• [INSTRUCTIONS FOR THE TASK]
Filter the data for lines with the word "against" and copy those lines.

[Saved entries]
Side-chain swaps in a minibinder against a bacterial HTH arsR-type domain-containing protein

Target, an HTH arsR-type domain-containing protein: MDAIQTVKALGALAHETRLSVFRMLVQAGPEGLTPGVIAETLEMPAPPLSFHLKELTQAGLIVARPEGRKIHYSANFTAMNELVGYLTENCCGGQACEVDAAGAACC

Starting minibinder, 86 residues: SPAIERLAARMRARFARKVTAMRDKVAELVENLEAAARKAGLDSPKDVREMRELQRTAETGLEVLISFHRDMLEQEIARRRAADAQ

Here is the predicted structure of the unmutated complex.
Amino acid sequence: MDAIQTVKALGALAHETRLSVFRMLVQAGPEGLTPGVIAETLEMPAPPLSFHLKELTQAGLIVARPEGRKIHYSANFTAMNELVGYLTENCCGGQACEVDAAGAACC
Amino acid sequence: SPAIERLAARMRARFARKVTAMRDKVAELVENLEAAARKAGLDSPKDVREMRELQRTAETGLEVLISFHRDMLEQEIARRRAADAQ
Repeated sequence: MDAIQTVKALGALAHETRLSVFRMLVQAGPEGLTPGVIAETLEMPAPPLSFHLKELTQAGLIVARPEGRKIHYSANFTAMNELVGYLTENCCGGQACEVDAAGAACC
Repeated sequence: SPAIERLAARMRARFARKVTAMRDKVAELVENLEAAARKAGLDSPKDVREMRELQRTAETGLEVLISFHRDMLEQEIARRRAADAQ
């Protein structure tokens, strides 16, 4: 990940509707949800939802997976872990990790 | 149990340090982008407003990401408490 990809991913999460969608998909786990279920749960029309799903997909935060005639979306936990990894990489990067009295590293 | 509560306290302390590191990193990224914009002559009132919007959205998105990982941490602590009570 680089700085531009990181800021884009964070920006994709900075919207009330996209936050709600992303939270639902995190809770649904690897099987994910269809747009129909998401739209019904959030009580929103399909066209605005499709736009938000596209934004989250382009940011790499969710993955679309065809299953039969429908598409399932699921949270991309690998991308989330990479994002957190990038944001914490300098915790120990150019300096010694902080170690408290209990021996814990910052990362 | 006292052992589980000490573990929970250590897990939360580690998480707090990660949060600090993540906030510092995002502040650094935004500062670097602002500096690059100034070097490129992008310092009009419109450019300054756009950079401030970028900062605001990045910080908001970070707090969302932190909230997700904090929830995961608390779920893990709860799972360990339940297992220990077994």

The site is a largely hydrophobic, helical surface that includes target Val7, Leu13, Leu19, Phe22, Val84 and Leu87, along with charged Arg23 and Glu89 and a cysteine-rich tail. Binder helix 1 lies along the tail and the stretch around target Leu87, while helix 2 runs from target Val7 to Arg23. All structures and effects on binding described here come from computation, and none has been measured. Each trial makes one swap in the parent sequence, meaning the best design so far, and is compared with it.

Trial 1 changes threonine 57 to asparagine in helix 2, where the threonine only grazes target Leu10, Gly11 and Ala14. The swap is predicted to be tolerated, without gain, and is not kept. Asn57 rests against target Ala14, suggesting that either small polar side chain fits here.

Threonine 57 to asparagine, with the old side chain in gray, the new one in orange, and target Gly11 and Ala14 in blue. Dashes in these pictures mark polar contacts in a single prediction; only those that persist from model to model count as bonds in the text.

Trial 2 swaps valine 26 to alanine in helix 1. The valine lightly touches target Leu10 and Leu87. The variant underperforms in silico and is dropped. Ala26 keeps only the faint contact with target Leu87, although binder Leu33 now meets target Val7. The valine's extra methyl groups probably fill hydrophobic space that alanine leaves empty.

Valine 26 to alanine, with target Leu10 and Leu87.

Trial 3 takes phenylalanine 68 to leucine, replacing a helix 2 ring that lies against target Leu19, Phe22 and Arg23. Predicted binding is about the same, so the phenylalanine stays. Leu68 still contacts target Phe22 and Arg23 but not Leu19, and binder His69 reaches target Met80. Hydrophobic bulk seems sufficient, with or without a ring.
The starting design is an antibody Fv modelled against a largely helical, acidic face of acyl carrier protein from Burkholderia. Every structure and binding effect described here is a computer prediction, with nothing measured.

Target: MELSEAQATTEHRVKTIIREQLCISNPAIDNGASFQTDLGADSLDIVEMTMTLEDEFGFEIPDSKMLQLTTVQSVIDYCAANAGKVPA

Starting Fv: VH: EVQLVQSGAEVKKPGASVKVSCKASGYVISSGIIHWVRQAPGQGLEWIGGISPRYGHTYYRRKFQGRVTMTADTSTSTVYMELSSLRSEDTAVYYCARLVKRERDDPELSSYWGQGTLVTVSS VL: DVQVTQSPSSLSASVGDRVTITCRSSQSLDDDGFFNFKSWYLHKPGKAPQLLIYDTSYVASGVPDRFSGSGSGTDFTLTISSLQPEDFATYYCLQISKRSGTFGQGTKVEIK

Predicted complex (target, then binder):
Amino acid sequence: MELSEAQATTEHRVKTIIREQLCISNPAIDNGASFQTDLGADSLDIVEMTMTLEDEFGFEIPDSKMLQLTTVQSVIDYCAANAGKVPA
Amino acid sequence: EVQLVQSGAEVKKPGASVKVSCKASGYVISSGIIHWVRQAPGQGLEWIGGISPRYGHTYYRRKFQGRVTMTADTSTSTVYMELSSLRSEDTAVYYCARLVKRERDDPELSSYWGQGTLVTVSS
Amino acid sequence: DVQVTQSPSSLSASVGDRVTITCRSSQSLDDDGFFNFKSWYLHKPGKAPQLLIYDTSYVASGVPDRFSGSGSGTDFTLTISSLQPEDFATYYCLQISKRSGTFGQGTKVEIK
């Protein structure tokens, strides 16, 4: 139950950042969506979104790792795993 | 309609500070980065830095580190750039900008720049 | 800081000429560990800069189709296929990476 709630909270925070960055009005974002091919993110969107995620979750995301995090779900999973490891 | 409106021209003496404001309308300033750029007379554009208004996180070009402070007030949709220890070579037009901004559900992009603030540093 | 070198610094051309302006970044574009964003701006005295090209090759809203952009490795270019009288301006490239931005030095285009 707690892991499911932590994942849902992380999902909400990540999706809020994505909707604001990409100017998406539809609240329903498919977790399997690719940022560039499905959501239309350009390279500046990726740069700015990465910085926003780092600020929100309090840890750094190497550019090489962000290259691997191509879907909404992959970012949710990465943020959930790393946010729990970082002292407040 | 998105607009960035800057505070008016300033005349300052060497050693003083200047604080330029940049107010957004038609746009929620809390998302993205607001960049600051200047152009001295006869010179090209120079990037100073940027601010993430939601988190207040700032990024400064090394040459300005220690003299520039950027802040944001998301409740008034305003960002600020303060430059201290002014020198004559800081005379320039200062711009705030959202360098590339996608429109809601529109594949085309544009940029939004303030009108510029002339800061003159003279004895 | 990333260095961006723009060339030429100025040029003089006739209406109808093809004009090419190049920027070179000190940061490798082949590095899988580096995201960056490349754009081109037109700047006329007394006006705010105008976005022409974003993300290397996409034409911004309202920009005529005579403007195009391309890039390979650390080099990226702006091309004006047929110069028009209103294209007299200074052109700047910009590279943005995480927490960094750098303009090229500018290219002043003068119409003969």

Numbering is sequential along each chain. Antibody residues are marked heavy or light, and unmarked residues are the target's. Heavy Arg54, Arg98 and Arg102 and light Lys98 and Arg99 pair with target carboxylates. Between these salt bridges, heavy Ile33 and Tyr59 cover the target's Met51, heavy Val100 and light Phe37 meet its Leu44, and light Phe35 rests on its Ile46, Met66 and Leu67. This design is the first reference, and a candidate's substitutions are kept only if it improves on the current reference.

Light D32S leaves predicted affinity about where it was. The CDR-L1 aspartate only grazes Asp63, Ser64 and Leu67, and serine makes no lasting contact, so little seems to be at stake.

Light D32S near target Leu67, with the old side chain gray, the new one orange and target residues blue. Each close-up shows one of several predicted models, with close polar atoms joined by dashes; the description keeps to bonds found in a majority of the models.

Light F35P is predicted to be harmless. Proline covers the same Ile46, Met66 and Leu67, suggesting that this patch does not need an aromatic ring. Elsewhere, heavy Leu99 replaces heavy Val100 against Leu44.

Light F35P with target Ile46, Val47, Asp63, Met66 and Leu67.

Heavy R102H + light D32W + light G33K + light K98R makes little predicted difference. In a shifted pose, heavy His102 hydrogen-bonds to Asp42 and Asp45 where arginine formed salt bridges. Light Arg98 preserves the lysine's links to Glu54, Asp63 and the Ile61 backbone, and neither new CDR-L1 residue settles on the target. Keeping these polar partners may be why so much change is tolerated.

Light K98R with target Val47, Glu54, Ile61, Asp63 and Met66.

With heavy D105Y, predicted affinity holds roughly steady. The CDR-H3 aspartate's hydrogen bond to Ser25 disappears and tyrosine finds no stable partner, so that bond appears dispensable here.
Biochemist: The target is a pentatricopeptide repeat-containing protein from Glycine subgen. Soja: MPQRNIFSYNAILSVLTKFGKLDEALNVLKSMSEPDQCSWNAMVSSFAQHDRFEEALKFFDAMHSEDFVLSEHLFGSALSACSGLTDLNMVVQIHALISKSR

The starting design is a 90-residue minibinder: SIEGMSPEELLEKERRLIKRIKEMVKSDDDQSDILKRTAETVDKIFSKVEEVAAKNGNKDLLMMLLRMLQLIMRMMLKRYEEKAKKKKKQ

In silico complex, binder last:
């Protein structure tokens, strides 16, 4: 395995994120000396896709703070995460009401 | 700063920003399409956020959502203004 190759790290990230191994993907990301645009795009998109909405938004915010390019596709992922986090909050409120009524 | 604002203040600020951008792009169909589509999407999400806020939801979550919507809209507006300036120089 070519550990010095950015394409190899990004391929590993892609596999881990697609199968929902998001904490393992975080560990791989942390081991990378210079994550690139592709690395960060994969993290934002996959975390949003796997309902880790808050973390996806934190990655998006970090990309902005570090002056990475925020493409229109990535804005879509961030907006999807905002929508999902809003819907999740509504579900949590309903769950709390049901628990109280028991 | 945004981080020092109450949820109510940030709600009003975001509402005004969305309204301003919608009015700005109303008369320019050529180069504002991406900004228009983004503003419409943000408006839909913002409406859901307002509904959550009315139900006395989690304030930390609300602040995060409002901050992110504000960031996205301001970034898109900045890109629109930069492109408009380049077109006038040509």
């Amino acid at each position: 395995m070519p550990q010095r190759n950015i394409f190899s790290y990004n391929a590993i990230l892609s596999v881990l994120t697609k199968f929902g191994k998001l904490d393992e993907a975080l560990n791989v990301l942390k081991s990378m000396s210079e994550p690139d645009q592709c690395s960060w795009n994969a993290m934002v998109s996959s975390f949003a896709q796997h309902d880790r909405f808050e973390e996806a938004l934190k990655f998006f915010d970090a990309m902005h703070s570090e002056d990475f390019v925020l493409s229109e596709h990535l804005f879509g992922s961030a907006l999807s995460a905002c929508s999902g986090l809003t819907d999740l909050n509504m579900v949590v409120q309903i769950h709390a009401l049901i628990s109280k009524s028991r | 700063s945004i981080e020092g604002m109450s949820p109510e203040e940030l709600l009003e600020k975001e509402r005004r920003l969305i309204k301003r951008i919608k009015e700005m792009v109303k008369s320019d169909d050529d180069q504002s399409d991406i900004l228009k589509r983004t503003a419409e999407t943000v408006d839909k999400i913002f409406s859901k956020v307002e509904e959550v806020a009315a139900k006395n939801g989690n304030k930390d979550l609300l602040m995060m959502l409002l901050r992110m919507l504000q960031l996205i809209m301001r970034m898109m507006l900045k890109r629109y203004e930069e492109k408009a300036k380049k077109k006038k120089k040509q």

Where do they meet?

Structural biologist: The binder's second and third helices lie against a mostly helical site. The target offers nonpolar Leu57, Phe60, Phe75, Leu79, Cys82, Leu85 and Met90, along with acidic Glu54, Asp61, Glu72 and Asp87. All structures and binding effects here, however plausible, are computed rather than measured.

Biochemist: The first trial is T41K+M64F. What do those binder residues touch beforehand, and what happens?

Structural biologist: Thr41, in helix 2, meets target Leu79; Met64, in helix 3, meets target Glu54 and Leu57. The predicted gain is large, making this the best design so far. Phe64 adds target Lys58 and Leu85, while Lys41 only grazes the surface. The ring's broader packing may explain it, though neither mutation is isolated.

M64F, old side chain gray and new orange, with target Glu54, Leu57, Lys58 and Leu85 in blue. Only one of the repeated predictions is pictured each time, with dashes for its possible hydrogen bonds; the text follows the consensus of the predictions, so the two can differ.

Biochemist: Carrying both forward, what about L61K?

• [ANSWER AREA]
Side-chain swaps in a minibinder against a bacterial HTH arsR-type domain-containing protein
Trial 1 changes threonine 57 to asparagine in helix 2, where the threonine only grazes target Leu10, Gly11 and Ala14. The swap is predicted to be tolerated, without gain, and is not kept. Asn57 rests against target Ala14, suggesting that either small polar side chain fits here.
Trial 3 takes phenylalanine 68 to leucine, replacing a helix 2 ring that lies against target Leu19, Phe22 and Arg23. Predicted binding is about the same, so the phenylalanine stays. Leu68 still contacts target Phe22 and Arg23 but not Leu19, and binder His69 reaches target Met80. Hydrophobic bulk seems sufficient, with or without a ring.
The starting design is an antibody Fv modelled against a largely helical, acidic face of acyl carrier protein from Burkholderia. Every structure and binding effect described here is a computer prediction, with nothing measured.
Light F35P is predicted to be harmless. Proline covers the same Ile46, Met66 and Leu67, suggesting that this patch does not need an aromatic ring. Elsewhere, heavy Leu99 replaces heavy Val100 against Leu44.
Structural biologist: The binder's second and third helices lie against a mostly helical site. The target offers nonpolar Leu57, Phe60, Phe75, Leu79, Cys82, Leu85 and Met90, along with acidic Glu54, Asp61, Glu72 and Asp87. All structures and binding effects here, however plausible, are computed rather than measured.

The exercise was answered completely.